Jésus est fou, mais cette pièce est un prodigieux récital
© Maxime Robert-Lachaine
Par : Sébastien Bouthillier
Suicidaire, Jésus est fou. La déchéance de l’humanité l’a incité à percuter un muret de béton au volant de son automobile. Golgotha Picnic s’étire durant 1 h 50, le temps de son agonie dans les bras de trois anges noirs. L’inconfort du spectateur devient palpable devant ce spectacle morbide qu’apaise au piano le virtuose David Jalbert.
Et si la folie de Jésus renvoyait à sa lucidité, mais aussi à son impuissance dans le monde utilitariste d’aujourd’hui? La pièce emprunterait alors un tournant provocateur. Jésus marche sur les ordures, plutôt que sur la mer, dès son entrée en scène. Les chips dont il s’empiffre se substituent à l’hostie sacrée. Sa fierté incite à penser que les anges flattent son ego, mais ils médisent sur son compte.

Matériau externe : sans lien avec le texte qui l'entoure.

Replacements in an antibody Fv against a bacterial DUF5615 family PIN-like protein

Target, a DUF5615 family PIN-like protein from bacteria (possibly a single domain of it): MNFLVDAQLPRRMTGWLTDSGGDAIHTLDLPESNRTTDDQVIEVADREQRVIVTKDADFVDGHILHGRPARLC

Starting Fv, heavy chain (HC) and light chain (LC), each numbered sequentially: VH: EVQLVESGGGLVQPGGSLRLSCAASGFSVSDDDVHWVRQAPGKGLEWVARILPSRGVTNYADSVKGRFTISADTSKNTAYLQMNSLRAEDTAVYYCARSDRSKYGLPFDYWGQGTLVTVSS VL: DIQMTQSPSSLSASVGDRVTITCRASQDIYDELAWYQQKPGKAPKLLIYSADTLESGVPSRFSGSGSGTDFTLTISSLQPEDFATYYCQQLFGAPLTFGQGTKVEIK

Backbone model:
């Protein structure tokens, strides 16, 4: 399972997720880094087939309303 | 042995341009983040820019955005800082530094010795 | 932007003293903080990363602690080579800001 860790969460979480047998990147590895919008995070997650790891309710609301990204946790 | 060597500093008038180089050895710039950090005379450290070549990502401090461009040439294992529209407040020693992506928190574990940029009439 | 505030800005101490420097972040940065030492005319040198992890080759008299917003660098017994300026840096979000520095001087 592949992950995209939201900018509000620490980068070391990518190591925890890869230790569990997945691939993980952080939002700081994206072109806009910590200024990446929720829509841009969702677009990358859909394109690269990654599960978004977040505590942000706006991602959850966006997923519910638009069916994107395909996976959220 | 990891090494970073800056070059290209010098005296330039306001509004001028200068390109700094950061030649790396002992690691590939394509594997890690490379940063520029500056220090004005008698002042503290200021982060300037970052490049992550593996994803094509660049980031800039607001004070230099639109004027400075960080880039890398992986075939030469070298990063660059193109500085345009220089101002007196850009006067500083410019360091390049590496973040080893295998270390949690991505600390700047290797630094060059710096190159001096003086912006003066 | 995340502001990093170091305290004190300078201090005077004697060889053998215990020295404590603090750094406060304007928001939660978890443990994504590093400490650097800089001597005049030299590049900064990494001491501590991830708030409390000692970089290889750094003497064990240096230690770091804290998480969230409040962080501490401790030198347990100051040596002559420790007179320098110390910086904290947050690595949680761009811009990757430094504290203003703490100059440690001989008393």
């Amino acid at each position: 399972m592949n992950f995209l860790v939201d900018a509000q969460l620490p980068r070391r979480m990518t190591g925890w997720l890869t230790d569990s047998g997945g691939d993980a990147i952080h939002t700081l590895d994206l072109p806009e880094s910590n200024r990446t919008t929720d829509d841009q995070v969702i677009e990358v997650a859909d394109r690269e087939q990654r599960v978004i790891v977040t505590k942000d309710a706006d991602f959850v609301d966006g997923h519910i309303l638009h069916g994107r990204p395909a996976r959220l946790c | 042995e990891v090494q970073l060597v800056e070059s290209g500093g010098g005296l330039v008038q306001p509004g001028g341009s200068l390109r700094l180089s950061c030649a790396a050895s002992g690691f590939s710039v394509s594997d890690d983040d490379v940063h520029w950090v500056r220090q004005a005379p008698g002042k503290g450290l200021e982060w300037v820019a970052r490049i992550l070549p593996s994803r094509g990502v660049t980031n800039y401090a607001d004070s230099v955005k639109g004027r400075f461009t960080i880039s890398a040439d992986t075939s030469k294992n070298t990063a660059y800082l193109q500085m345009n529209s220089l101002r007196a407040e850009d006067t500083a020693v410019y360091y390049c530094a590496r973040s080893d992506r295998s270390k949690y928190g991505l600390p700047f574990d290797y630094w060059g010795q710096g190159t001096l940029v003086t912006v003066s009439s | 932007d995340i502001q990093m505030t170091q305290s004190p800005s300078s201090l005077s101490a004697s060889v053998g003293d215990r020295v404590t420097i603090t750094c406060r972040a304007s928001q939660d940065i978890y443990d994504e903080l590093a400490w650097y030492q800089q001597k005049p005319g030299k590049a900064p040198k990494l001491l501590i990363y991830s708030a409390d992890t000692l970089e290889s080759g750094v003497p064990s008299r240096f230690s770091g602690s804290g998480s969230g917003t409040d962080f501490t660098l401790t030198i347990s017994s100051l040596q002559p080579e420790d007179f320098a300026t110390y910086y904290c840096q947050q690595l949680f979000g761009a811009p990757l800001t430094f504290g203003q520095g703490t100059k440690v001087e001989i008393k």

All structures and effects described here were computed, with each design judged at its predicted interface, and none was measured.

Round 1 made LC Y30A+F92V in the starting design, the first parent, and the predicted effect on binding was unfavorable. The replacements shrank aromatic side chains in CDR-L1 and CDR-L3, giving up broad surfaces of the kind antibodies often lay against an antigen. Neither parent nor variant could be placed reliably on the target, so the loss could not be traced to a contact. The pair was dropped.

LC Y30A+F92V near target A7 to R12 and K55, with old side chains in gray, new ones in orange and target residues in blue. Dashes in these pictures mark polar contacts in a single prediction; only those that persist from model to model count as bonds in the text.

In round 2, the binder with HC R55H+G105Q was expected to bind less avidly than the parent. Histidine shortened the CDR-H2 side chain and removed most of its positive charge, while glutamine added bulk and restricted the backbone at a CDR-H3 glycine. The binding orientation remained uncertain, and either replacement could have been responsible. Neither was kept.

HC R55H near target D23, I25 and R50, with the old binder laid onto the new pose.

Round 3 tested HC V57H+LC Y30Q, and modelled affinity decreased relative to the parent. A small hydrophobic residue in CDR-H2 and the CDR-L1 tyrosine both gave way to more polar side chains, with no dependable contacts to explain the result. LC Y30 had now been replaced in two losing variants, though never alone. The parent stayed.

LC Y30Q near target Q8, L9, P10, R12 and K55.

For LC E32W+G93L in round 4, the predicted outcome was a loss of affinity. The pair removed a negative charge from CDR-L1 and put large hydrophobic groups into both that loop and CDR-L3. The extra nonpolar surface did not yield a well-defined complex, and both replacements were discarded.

Aucune abnégation de soi, le Jésus de Rodrigo García s’en trouve dépourvu. Pour cet auteur, Jésus est imbu de lui-même, il se joue du Christ en empruntant ses poses en croix. Les références à l’iconographie sainte s’avèreraient idoines si notre Jésus du vingt-et-unième siècle s’abstenait de les blasphémer. En effet, au lieu d’expier, notre mourant caricature le Christ comme un influenceur, multiplie ses égoportraits sur le net pour accumuler les « J’aime » à son applaudimètre.

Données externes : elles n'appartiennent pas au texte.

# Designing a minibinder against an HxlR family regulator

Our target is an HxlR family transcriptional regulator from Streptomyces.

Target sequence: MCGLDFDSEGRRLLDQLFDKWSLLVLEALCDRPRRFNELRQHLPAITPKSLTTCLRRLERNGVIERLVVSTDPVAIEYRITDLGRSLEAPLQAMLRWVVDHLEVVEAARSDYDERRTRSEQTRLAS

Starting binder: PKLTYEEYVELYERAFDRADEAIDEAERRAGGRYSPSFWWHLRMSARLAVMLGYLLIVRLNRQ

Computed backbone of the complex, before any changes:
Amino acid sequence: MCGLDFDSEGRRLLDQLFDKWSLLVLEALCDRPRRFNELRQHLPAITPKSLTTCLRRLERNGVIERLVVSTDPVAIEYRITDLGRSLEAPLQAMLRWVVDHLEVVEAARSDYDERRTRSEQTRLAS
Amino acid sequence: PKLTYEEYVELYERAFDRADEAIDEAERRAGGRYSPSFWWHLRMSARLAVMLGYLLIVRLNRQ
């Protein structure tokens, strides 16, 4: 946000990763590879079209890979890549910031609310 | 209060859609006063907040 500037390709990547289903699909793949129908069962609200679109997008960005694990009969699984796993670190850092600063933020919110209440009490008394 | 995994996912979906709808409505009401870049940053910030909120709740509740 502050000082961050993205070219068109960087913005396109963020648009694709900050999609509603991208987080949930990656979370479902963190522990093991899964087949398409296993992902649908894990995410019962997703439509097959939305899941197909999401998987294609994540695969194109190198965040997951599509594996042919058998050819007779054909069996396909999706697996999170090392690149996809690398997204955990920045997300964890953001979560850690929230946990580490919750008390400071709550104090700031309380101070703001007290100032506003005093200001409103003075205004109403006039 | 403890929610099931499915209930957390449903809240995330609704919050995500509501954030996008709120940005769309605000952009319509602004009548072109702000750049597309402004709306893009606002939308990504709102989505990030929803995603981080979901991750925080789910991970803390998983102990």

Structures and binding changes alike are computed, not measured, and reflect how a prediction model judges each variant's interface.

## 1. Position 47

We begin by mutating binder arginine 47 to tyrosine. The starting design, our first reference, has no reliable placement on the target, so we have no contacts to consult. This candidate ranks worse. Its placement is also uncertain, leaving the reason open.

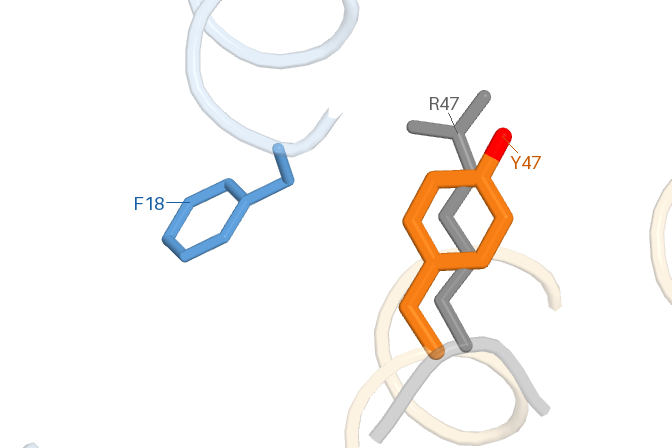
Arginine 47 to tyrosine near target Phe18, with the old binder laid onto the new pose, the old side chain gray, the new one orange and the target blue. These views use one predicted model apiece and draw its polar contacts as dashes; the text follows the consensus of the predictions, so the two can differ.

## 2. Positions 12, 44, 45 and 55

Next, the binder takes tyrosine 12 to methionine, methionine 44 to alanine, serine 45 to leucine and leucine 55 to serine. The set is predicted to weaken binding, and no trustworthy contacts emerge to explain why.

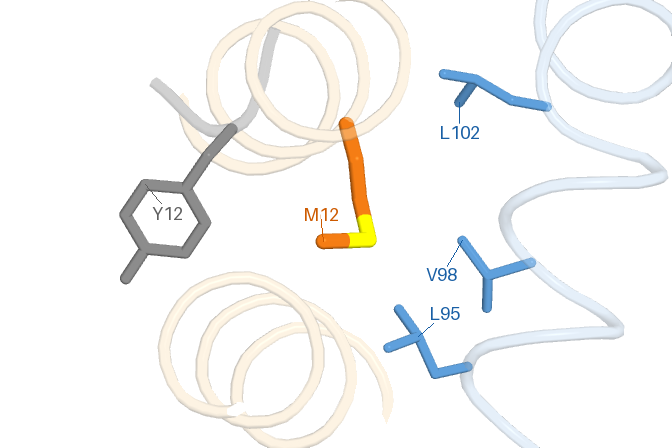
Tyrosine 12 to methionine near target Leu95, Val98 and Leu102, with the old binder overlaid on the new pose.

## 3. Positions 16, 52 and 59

Mais si Jésus succombait pieusement à son suicide, la pièce n’existerait pas. La metteure en scène Angela Konrad a imaginé un excellent MacBeth ainsi qu’un sublime Last Night I Dreamt That Somebody Loved Me. Golgotha Picnic pénètre moins l’âme, il demeure aux contours malgré la profondeur du thème et la portée décapante de la critique que livre l’auteur : moins une remise en cause de la religion qu’un recours à la religion pour s’approcher de la société de consommation.

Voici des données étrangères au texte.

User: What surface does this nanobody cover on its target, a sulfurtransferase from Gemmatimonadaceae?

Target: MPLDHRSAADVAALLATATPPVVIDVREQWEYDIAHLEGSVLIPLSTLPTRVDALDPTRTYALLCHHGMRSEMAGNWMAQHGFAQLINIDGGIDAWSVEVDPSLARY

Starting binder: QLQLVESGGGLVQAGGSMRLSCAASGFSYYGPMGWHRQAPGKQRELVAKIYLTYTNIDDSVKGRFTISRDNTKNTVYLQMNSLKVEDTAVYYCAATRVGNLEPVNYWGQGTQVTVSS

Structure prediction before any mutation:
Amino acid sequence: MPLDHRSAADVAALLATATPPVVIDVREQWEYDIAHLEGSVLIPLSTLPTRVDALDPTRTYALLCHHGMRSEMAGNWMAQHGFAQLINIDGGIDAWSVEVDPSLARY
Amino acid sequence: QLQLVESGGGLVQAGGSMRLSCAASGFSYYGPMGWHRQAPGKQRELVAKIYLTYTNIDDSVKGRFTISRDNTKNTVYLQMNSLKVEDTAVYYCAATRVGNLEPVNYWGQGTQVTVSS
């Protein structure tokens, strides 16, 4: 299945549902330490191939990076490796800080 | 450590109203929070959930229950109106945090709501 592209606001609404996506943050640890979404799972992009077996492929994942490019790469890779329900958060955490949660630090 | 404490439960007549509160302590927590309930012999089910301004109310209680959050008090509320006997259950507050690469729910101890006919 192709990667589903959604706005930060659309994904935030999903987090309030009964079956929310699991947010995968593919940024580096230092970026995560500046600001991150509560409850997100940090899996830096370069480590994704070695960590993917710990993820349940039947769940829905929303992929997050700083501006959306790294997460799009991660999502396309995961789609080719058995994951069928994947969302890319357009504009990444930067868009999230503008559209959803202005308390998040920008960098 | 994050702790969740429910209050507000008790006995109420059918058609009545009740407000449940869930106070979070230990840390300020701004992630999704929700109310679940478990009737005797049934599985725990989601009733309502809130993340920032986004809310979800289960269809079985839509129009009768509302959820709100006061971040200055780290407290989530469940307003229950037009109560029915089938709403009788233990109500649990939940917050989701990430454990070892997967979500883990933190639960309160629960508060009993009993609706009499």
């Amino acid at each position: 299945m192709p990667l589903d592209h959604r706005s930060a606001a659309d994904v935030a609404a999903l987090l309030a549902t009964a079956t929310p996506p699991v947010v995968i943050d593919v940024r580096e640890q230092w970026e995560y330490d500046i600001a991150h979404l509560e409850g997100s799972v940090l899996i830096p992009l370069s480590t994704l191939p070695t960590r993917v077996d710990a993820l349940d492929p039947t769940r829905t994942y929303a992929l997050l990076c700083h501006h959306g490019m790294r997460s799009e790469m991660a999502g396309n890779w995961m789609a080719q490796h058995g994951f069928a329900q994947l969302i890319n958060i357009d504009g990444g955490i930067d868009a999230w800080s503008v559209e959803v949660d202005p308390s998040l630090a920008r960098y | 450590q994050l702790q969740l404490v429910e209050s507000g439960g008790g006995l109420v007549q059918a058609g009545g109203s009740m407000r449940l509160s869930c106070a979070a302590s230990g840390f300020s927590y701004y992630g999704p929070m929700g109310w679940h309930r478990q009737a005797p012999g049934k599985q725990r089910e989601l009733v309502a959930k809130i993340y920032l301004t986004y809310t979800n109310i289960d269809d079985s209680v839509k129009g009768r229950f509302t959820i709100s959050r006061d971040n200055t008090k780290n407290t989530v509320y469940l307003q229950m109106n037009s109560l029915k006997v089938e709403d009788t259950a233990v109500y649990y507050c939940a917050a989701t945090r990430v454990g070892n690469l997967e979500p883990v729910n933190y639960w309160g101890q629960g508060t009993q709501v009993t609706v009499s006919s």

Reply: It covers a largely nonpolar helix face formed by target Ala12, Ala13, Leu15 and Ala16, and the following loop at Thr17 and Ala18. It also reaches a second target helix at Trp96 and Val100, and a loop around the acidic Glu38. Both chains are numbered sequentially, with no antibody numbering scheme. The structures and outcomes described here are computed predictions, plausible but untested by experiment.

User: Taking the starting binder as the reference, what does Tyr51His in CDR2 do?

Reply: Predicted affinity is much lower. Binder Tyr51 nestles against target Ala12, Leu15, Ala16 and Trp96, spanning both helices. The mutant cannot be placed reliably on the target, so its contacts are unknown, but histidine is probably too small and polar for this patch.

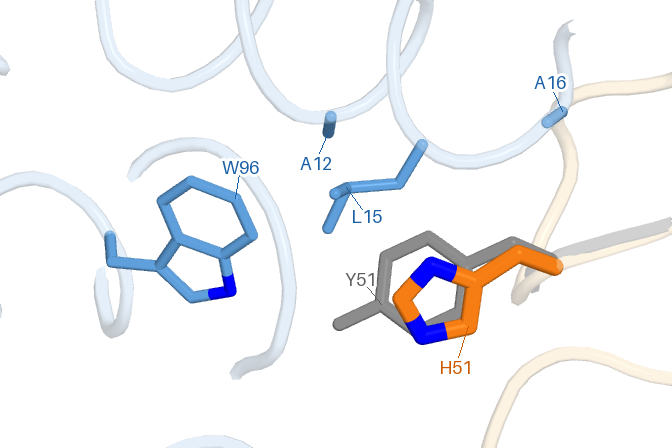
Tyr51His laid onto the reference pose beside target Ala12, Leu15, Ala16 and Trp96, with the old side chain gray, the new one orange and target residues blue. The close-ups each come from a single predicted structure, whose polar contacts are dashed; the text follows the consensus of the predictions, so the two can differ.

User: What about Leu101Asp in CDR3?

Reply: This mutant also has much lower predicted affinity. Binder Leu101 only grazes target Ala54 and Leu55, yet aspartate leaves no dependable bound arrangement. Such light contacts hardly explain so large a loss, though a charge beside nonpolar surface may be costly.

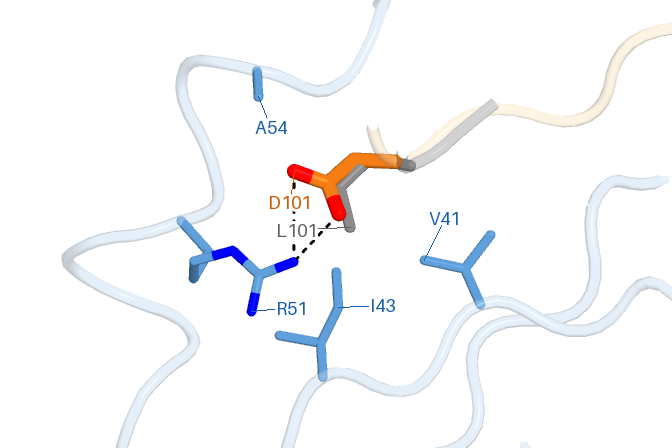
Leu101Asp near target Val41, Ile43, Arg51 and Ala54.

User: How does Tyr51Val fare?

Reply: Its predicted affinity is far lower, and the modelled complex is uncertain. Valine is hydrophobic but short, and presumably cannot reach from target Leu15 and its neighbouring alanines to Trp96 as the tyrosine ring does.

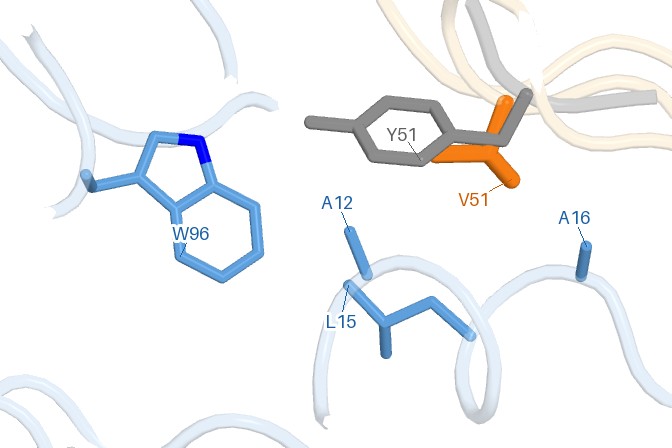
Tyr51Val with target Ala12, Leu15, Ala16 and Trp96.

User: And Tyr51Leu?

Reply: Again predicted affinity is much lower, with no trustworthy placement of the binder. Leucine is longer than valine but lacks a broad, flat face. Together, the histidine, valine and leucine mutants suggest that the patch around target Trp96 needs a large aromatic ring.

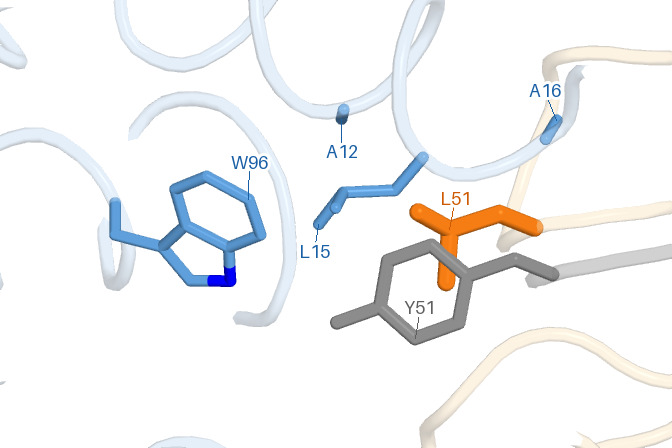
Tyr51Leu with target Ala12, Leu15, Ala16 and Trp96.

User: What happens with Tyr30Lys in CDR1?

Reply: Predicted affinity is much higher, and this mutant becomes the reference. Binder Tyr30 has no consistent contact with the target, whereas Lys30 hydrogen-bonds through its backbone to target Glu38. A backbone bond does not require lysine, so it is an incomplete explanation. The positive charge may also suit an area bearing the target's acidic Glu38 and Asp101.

Bref, tout cela pour dénoncer que l’alimentation biologique ait été récupérée par les consommateurs de masse ou qu’en période électorale, Jésus passerait pour le gourou d’une secte de douze apôtres et qu’il n’obtiendrait même pas un entrefilet dans le journal.
Le jeu physique auquel se livre Samuel Côté en linceul noir dans le rôle de Jésus mérite mention. Dominique Quesnel excelle en ange noir aux côtés de Sylvie Drapeau et Lise Roy.
Les sept dernières paroles du Chirst de Haydn qu’interprète David Jalbert, l’un des meilleurs pianistes du Canada, réconcilie le public avec l’existence. Il faut voir la pièce, mais l’écouter comme un récital méditatif, immunisant contre les insignifiances qui nous imbibent l’esprit. « Je ne vous dis pas : sautez par une fenêtre. Je vous dis : sautez à l’intérieur de vous-même; jouissez de la chute, ne laissez personne vous déranger », nous invite l’auteur argentin de la pièce.
Golgotha Picnic, à l’Usine C jusqu’au 29 septembre.